Einer aktiven Politikerin fälschlicherweise vorzuwerfen, dass sie die Unwahrheit sagt, wäre mit hoher Wahrscheinlichkeit kreditschädigend oder üble Nachrede; ich lade die Dame daher ein, mich zu klagen und die Frage, ob Sie die Unwahrheit gesagt hat oder nicht, dort zu klären, wo so etwas gelegentlich hingehört: vor Gericht. Die damit verbundenen Kosten und Risiken trage ich natürlich gerne selbst und ganz persönlich.

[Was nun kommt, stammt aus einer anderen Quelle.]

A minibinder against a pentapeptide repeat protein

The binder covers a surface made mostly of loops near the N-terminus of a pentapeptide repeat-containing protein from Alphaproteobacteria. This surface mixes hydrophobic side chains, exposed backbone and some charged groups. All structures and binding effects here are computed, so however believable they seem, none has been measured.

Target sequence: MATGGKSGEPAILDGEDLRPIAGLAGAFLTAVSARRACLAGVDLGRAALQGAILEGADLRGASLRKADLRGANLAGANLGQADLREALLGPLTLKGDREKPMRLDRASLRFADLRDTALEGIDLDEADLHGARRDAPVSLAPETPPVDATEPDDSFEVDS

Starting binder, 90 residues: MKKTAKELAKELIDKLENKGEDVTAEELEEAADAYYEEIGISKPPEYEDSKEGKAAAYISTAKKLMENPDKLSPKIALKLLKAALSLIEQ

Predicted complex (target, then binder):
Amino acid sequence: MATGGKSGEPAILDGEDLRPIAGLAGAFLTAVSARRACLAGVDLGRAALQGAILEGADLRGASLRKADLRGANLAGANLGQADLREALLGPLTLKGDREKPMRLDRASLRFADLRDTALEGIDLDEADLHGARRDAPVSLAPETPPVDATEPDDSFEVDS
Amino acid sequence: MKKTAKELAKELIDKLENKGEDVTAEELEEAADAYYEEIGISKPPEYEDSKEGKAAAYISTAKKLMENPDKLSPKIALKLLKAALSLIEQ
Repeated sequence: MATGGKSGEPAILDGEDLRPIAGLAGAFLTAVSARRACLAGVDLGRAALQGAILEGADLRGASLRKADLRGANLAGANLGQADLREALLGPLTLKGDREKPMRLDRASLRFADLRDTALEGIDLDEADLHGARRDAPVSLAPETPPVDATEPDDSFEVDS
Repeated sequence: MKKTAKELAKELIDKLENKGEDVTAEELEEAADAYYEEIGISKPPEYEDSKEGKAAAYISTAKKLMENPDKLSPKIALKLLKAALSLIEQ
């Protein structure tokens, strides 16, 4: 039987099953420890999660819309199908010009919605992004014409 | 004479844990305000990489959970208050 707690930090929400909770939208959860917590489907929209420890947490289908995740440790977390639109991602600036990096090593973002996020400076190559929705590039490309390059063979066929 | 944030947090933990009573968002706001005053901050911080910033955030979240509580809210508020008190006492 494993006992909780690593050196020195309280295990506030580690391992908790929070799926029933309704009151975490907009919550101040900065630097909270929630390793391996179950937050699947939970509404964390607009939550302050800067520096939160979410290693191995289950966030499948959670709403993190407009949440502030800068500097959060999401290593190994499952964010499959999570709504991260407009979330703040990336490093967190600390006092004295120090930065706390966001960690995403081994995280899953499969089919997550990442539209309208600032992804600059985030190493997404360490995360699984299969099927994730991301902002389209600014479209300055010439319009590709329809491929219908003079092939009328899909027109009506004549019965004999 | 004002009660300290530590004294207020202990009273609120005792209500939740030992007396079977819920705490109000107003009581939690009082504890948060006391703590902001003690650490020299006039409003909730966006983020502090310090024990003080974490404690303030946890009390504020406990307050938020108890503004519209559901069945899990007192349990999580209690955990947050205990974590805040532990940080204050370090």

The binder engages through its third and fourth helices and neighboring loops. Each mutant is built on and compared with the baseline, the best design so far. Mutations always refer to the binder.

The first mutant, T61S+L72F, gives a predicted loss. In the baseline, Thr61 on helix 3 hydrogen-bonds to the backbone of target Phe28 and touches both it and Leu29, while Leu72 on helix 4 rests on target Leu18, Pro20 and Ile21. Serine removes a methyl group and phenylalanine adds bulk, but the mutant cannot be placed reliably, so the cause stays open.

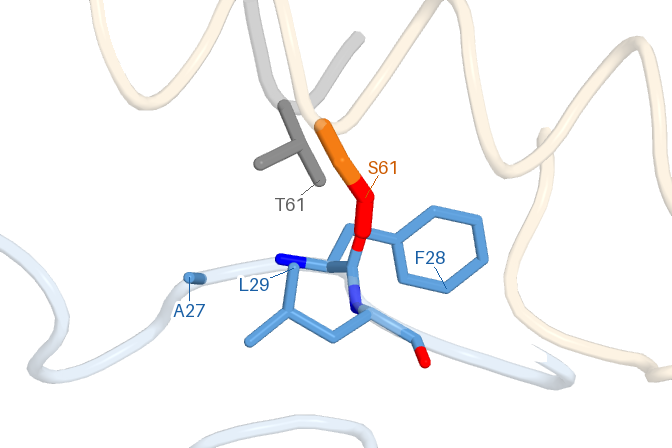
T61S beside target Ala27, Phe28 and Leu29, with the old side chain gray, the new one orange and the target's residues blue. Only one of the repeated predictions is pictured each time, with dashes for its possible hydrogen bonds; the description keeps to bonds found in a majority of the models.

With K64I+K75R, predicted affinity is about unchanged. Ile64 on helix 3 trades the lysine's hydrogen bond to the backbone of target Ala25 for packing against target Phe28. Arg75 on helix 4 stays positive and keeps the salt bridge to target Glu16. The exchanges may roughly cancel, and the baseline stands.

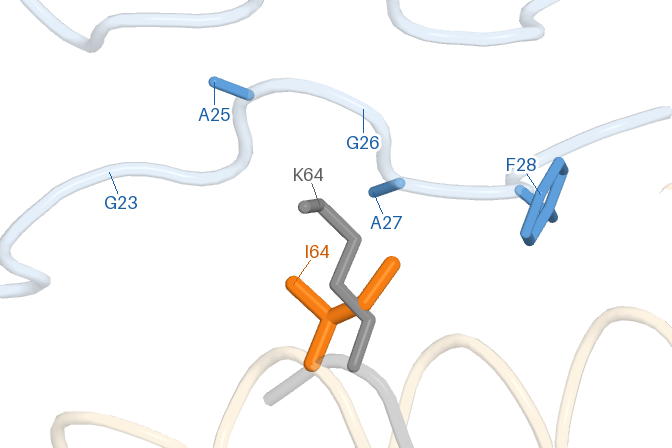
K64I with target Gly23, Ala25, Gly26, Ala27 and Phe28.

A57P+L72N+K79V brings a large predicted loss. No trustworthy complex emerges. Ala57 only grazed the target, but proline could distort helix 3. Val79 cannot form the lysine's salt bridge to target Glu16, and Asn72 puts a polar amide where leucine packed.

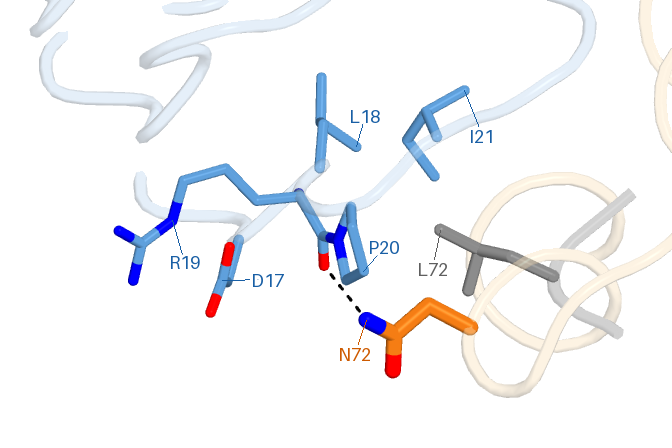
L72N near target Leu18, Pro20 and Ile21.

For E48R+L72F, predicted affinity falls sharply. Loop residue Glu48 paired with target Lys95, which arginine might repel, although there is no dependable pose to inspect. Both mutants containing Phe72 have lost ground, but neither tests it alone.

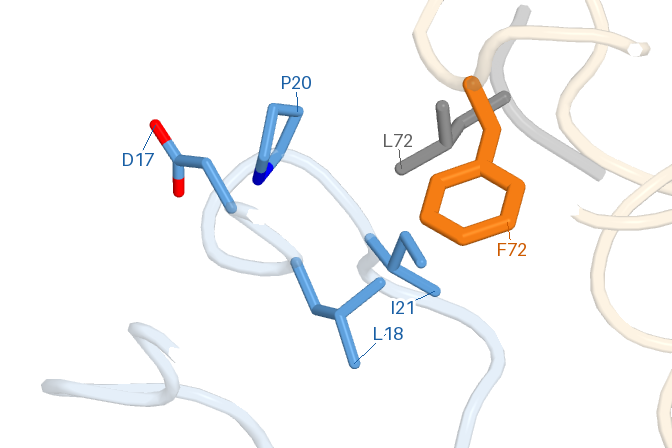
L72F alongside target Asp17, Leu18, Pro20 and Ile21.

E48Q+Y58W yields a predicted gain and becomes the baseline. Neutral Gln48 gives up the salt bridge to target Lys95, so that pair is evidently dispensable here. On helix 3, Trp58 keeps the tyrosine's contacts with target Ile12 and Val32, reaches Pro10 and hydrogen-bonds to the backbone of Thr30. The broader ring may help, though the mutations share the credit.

"Dass es keine öffentliche Widerrede zu den Aussagen der freiheitlichen Gesundheitssprecherin Dagmar Belakowitsch-Jenewein gibt, (. . .) ist erschütternd", schrieb dazu "Wiener Zeitung"-Chefredakteur Walter Hämmerle jüngst und hat damit völlig recht - es wird Zeit, sich gegen diese Methoden, die weit jenseits des Bogens der legitimen demokratschen Auseinandersetzung angesiedelt sind, robust zur Wehr zu setzen. Eine juristische Klärung, wo da die Grenze zwischen der absolut zulässigen, ja notwendigen anderen Meinung und frei erfundenen Fakten liegt, deren öffentliche Behauptung durch eine Medizinerin Menschen zu einem für sie gefährlichen Verhalten führen kann, kann durchaus Teil dieser öffentlichen Widerrede sein.
Man mag es ja als sympathische österreichische Toleranz auch sehr verwirrten Äußerungen gegenüber verstehen, dass Frau Belakowitsch-Jenewein und ihresgleichen mit derart dreisten Lügen ungeschoren davonkommen, nach dem Motto: "Die wollen ja nur spielen." Doch eine Pandemie ist kein Spiel, knapp 12.900 Tote sollten das belegen. Und bei der Gelegenheit: Wer sich überlegt, und sei es aus guten Gründen, an diesem Wochenende zu einer Corona-Demo zu gehen, ist vielleicht gut beraten zu überdenken, welcher Sache das nützt.